▸ WORK TO COMPLETE
Find out how many lines in the records have the string "positions" in them, and state only that number.

(Collected data)
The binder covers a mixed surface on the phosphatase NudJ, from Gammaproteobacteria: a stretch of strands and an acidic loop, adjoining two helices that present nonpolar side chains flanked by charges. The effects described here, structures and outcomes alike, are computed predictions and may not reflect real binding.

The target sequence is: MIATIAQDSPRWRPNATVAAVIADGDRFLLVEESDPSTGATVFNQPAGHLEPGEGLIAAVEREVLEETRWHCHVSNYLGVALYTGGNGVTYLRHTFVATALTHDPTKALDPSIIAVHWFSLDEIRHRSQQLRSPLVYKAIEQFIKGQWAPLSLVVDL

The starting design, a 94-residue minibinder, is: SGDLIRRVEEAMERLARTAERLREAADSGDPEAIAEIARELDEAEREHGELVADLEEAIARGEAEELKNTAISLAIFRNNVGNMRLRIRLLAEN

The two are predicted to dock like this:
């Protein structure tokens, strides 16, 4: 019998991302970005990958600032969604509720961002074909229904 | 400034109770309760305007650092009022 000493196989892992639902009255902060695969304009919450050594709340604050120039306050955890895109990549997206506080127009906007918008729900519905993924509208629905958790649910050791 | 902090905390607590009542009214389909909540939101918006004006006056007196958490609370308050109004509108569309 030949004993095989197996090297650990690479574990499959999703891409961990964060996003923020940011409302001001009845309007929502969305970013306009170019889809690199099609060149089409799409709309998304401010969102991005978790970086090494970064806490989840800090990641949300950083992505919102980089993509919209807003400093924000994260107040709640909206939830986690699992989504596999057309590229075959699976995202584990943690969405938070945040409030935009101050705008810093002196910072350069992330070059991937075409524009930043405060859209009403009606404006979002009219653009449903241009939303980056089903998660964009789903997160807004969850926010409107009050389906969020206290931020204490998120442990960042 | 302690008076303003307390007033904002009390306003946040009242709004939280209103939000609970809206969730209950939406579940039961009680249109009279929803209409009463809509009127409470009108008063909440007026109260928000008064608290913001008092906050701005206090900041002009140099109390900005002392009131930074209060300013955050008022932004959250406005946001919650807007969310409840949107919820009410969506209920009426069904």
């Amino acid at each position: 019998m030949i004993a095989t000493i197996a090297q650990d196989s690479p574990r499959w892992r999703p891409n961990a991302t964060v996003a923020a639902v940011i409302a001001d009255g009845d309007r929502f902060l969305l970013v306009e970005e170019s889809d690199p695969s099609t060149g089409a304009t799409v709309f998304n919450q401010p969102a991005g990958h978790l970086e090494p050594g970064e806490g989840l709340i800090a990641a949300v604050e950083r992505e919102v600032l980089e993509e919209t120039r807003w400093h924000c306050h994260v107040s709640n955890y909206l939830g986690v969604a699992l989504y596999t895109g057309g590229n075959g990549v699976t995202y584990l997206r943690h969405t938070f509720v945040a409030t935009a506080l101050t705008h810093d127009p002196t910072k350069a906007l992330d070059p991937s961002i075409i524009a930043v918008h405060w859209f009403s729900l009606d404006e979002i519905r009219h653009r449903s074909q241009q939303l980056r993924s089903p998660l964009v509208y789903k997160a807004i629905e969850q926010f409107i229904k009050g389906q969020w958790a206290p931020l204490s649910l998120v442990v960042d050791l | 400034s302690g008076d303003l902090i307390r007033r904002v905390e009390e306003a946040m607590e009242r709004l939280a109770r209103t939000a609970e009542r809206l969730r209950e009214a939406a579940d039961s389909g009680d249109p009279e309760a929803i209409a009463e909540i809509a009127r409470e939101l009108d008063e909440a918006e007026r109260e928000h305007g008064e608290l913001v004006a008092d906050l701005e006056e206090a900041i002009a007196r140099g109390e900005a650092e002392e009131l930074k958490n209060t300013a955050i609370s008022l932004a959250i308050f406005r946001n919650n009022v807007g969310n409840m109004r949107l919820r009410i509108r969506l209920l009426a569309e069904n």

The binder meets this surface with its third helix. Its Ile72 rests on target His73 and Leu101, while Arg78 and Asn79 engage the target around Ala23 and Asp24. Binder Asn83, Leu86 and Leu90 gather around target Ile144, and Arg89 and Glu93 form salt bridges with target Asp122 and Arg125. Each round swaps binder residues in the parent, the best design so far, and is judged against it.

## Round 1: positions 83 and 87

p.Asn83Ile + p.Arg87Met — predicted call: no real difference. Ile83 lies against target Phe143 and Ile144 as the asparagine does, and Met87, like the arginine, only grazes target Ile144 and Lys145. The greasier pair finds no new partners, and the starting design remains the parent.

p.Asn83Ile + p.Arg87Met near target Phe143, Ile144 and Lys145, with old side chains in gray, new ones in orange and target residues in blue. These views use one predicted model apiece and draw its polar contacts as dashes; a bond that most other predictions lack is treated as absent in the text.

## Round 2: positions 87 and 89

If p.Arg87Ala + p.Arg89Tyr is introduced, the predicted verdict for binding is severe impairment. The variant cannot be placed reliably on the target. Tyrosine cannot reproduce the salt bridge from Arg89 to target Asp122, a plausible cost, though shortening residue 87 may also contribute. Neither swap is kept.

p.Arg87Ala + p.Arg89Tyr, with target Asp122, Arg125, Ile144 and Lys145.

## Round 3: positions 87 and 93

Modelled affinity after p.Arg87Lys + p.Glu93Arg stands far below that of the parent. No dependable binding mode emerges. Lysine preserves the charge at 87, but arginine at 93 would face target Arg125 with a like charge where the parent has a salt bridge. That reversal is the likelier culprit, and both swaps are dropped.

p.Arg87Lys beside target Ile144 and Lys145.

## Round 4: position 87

▸ RESPONSE BELOW
3